BBB ratings, which are investment grade, indicate that the expected risk of default is currently low and the ability to pay financial obligations is considered reasonable, but adverse business or economic conditions are more likely to impair that ability.
India’s still-resilient external finances have helped India weather last year’s major external shocks, it said.
According to Fitch, sustained recovery in consumption and investment underpins our GDP growth forecast of 7.0 percent for the fiscal year ending March 2023 (FY23). India is somewhat shielded from the bleak global outlook in 2023 given its low reliance on external demand. “Nonetheless, we expect declining exports, heightened uncertainty and higher interest rates to slow growth to 6.2 percent in FY24 (BBB median: 2.0 percent). We also expect consumption growth to moderate as pent-up demand eases,” Fitch said.
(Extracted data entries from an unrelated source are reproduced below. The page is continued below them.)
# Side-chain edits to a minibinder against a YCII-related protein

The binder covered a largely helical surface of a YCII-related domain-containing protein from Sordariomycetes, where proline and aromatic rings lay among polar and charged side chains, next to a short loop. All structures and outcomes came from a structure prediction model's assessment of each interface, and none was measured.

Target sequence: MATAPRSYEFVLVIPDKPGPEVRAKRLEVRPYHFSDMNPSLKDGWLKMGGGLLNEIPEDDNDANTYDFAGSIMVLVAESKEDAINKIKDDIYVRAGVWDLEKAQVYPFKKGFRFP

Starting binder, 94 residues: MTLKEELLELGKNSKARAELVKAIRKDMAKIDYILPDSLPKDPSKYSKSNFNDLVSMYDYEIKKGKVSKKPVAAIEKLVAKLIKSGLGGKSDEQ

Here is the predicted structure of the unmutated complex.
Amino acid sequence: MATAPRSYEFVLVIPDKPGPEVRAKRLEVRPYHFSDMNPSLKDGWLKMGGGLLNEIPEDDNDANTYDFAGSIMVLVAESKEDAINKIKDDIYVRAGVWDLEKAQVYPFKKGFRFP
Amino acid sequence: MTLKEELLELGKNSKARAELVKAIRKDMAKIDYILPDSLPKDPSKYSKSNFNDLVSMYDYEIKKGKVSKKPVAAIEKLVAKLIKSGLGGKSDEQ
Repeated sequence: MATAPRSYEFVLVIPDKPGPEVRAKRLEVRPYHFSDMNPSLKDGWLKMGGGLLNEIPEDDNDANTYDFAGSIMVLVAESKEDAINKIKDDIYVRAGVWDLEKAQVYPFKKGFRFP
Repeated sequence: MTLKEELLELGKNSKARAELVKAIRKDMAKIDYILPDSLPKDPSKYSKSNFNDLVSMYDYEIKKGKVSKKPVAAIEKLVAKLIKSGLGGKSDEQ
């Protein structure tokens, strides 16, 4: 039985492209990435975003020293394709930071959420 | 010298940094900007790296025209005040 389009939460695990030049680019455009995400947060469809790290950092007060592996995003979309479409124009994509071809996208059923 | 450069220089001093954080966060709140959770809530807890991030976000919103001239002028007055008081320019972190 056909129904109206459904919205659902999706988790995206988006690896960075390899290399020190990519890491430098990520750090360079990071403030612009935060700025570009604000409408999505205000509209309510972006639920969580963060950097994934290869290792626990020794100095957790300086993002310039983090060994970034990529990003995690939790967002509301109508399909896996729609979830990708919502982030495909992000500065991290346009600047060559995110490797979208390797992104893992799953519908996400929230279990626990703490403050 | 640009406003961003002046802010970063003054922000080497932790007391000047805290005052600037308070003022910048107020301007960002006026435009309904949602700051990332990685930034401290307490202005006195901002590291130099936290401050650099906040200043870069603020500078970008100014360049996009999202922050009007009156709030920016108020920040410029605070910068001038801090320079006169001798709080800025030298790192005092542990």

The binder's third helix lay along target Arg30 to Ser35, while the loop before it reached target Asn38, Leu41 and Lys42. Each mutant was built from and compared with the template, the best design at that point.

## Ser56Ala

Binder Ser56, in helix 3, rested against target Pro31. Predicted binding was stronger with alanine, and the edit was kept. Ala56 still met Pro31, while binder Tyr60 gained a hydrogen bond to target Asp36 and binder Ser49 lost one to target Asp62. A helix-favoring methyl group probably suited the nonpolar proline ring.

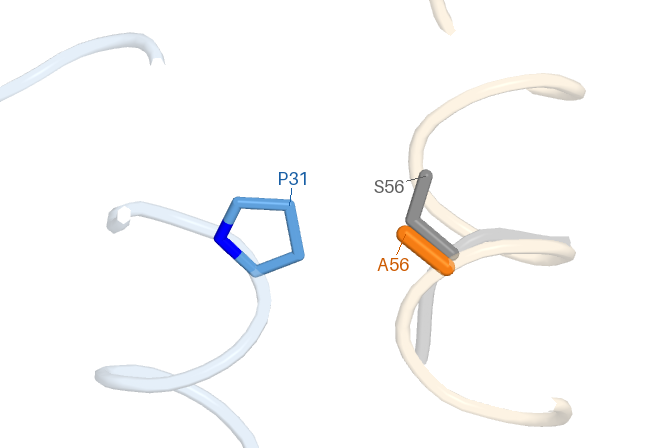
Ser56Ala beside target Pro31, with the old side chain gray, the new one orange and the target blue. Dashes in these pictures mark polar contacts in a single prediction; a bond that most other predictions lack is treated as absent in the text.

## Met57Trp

According to Fitch, India’s robust medium-term growth outlook is a key supportive factor for the rating. A significant improvement in pre-pandemic strained corporate and bank balance sheets should allow for a steady acceleration in investment over the coming years.
“The government’s ongoing infrastructure initiative and reform agenda, along with efforts to attract larger FDI inflows, complement these prospects. However, risks remain given the dynamics in labor force participation, the sluggish recovery of the rural sector and the uneven record of reform implementation,” it said.
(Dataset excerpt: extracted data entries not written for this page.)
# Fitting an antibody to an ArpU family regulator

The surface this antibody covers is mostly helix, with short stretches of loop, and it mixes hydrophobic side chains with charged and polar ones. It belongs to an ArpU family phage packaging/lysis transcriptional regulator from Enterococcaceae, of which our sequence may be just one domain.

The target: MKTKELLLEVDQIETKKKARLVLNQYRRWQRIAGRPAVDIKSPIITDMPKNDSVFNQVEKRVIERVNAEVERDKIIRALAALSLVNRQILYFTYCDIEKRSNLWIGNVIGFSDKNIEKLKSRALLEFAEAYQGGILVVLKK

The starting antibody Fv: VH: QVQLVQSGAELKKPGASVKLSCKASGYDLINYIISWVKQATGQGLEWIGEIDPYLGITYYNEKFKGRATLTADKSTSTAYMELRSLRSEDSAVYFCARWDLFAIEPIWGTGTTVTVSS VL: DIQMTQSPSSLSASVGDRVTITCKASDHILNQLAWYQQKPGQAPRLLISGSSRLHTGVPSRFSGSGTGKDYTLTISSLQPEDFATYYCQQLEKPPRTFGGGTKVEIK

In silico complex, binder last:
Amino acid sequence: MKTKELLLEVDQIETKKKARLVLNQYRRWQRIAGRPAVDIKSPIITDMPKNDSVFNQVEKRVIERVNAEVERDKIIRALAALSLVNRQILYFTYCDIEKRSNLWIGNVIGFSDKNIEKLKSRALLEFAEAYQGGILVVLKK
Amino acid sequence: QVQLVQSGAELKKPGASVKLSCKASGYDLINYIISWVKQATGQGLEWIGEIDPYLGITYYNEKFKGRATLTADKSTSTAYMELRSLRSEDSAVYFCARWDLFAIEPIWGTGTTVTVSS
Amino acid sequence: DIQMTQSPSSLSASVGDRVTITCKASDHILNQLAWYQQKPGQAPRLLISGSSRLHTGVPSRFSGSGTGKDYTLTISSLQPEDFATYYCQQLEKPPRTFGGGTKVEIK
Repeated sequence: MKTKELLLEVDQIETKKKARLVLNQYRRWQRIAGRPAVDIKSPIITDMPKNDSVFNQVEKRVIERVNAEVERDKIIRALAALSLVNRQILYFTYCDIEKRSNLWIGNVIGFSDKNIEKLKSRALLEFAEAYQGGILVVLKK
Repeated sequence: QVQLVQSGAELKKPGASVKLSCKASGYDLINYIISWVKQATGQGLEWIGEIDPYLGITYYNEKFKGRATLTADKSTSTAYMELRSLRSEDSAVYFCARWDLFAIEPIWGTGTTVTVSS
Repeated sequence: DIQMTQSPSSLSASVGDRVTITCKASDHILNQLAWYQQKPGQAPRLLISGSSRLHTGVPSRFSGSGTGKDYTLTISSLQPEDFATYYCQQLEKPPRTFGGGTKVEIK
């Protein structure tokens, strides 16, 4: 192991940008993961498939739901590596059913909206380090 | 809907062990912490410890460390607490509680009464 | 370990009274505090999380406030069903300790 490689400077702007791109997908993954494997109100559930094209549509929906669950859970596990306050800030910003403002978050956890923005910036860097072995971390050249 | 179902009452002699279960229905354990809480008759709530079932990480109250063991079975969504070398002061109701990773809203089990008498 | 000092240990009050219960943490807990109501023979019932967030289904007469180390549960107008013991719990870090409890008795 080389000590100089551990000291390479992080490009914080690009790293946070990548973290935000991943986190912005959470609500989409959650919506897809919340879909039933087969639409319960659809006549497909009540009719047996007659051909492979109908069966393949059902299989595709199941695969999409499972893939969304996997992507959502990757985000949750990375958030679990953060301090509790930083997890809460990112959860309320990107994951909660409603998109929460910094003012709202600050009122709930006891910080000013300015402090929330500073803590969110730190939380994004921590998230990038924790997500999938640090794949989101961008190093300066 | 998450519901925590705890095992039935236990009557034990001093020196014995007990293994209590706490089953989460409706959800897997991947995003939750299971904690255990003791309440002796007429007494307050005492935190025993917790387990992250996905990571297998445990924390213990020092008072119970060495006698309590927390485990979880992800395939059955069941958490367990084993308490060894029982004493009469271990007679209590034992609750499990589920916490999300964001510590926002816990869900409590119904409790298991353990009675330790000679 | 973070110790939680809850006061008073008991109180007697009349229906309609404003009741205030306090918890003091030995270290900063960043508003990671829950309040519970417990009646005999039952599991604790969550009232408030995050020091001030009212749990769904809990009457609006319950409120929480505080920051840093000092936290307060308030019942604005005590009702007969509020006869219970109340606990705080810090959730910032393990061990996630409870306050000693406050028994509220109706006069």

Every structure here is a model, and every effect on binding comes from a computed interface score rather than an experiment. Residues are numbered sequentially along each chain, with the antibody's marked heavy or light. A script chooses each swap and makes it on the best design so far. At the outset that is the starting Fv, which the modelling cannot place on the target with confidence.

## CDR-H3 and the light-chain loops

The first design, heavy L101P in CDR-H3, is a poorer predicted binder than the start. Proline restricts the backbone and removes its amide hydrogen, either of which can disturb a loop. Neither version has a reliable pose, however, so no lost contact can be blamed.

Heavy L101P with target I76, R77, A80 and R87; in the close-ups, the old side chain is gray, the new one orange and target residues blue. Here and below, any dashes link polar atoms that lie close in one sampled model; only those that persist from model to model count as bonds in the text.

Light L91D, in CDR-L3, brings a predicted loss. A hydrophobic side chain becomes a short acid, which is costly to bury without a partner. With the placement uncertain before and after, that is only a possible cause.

Risks in the financial sector continue to ease due to the strong and sustained economic recovery. “We expect asset quality pressures to remain well contained even as regulatory deferral eases, supporting sector performance. Credit growth has accelerated and we expect these trends to continue on the back of robust credit demand and increased risk appetite, provided capital positions are well managed,” Fitch said.
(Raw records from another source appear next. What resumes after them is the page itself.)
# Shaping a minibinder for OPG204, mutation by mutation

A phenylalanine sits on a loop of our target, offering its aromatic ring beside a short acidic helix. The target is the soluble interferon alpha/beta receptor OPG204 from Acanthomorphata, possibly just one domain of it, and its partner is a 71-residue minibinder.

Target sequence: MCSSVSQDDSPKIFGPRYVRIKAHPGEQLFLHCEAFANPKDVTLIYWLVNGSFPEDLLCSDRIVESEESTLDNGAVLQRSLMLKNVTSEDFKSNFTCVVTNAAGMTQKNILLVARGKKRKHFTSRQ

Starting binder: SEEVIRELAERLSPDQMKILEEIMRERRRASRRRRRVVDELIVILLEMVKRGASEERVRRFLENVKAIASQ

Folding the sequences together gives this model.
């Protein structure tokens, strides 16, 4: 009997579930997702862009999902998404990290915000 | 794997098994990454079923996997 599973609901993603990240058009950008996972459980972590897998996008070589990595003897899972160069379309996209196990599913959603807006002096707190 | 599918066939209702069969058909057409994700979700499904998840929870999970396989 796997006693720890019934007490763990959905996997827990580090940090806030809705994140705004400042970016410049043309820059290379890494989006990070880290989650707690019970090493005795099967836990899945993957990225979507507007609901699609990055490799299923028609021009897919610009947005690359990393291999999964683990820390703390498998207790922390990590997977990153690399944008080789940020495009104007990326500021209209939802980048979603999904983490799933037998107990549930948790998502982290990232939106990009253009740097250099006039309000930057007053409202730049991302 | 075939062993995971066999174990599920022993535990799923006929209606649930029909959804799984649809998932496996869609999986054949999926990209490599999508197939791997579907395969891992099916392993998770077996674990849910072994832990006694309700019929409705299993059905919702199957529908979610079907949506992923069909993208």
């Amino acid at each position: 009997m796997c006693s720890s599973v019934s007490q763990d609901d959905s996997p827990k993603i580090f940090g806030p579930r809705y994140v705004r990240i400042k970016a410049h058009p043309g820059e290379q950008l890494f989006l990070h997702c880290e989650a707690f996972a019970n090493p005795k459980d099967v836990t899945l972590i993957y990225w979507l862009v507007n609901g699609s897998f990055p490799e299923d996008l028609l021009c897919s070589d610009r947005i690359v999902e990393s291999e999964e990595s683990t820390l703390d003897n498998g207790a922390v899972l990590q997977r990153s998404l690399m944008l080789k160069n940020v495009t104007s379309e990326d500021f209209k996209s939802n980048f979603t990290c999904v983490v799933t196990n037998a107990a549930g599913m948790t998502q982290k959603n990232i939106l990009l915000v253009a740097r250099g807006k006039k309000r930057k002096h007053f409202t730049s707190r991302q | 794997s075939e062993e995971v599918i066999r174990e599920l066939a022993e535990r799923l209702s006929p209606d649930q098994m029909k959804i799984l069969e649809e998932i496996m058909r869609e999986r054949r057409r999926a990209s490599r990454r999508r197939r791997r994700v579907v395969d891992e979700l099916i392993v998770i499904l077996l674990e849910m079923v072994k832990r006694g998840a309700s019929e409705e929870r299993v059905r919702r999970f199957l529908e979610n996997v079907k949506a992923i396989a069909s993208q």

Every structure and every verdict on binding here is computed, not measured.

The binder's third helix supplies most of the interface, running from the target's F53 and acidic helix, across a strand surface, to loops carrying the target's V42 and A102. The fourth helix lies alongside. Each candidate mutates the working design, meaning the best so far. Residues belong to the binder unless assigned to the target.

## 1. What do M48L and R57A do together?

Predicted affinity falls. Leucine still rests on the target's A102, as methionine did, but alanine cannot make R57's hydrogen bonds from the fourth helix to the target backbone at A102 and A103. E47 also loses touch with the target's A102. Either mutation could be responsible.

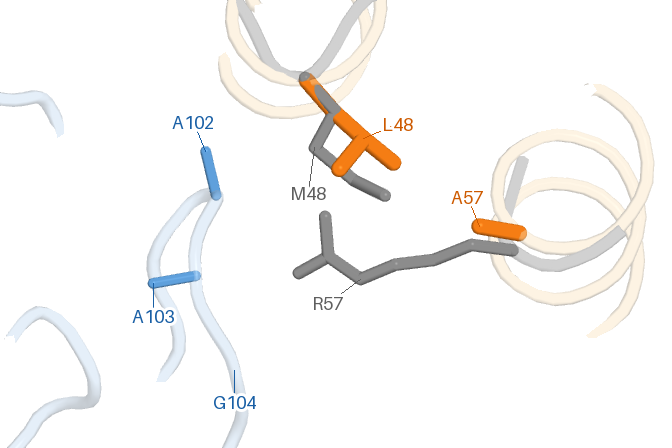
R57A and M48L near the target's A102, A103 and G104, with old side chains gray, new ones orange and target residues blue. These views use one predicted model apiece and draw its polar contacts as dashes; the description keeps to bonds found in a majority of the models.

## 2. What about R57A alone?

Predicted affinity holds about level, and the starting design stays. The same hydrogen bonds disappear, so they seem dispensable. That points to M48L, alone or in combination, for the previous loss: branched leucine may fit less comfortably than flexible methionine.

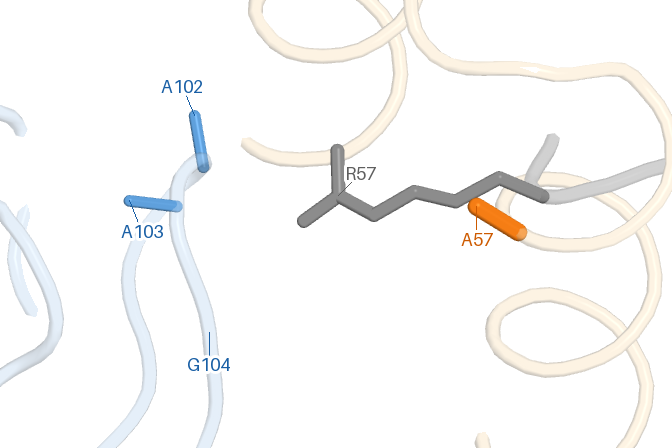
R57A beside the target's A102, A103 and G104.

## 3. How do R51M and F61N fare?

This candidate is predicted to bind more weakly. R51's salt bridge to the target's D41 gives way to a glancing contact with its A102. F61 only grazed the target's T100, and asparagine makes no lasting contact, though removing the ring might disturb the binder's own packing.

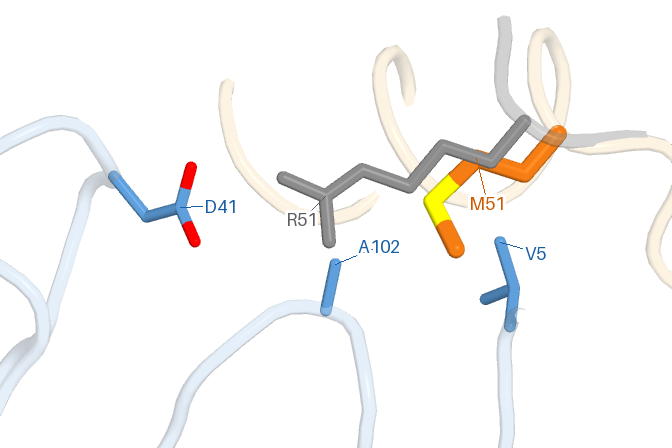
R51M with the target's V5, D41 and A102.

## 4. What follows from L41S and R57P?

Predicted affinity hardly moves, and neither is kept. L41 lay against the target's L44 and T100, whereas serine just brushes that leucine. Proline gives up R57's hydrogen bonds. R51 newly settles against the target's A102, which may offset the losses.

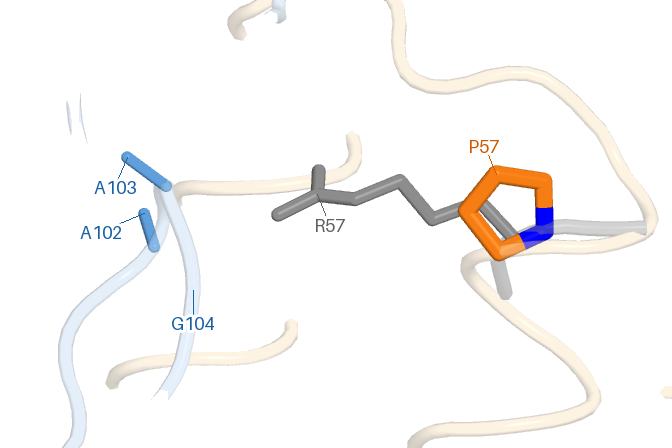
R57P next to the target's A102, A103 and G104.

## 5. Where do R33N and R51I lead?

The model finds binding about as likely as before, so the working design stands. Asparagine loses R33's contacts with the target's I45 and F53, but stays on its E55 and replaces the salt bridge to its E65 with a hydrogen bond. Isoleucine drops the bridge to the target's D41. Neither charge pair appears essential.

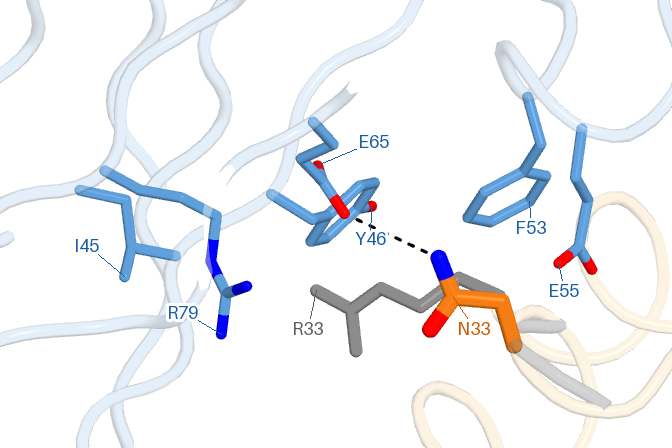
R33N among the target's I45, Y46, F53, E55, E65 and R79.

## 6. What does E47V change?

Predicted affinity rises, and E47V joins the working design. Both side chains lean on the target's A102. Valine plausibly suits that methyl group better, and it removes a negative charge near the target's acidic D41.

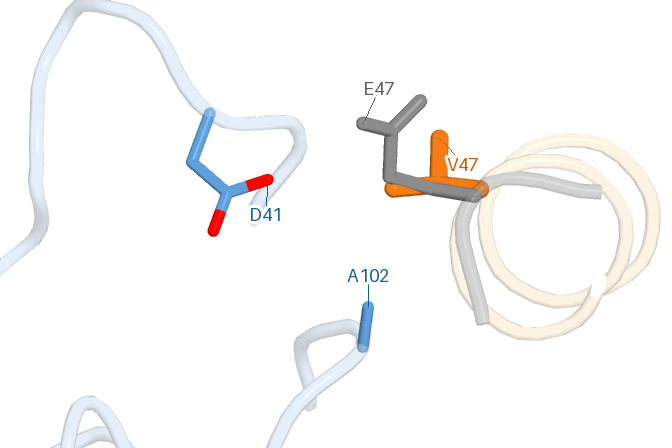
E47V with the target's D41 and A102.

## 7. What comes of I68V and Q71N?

The normalization of domestic liquidity conditions is being partially mitigated by high levels of deposit funding, it said.
The general government deficit has declined from its pandemic high of 13.5 percent of GDP (excluding divestments) but is expected to remain high relative to other countries. “We expect the deficit to decrease slightly from 9.8 percent in FY22 to 9.6 percent of GDP in FY23 (BBB median: 4.1 percent). For central government, we expect a modest fiscal slippage in FY23 with a deficit of 6.6 percent of GDP (including divestments) compared to the budget target of 6.4 percent due to higher subsidies for food and fertilizer, but revenue growth and spending shifts will curb the fiscal toll of the measures while keeping capital spending a priority,” it said.
“Our FY23 general government deficit forecast is below the 10.5 percent of GDP we had expected at our June 2022 review, mainly because government deficits have been falling much faster than we had anticipated,” it said. Strong revenues and constrained spending pushed the interim general government deficit down from 4.1 percent in FY21 to just below the pre-pandemic norm of 3 percent of GDP in FY22. “We expect it to remain at this level in FY23,” Fitch said.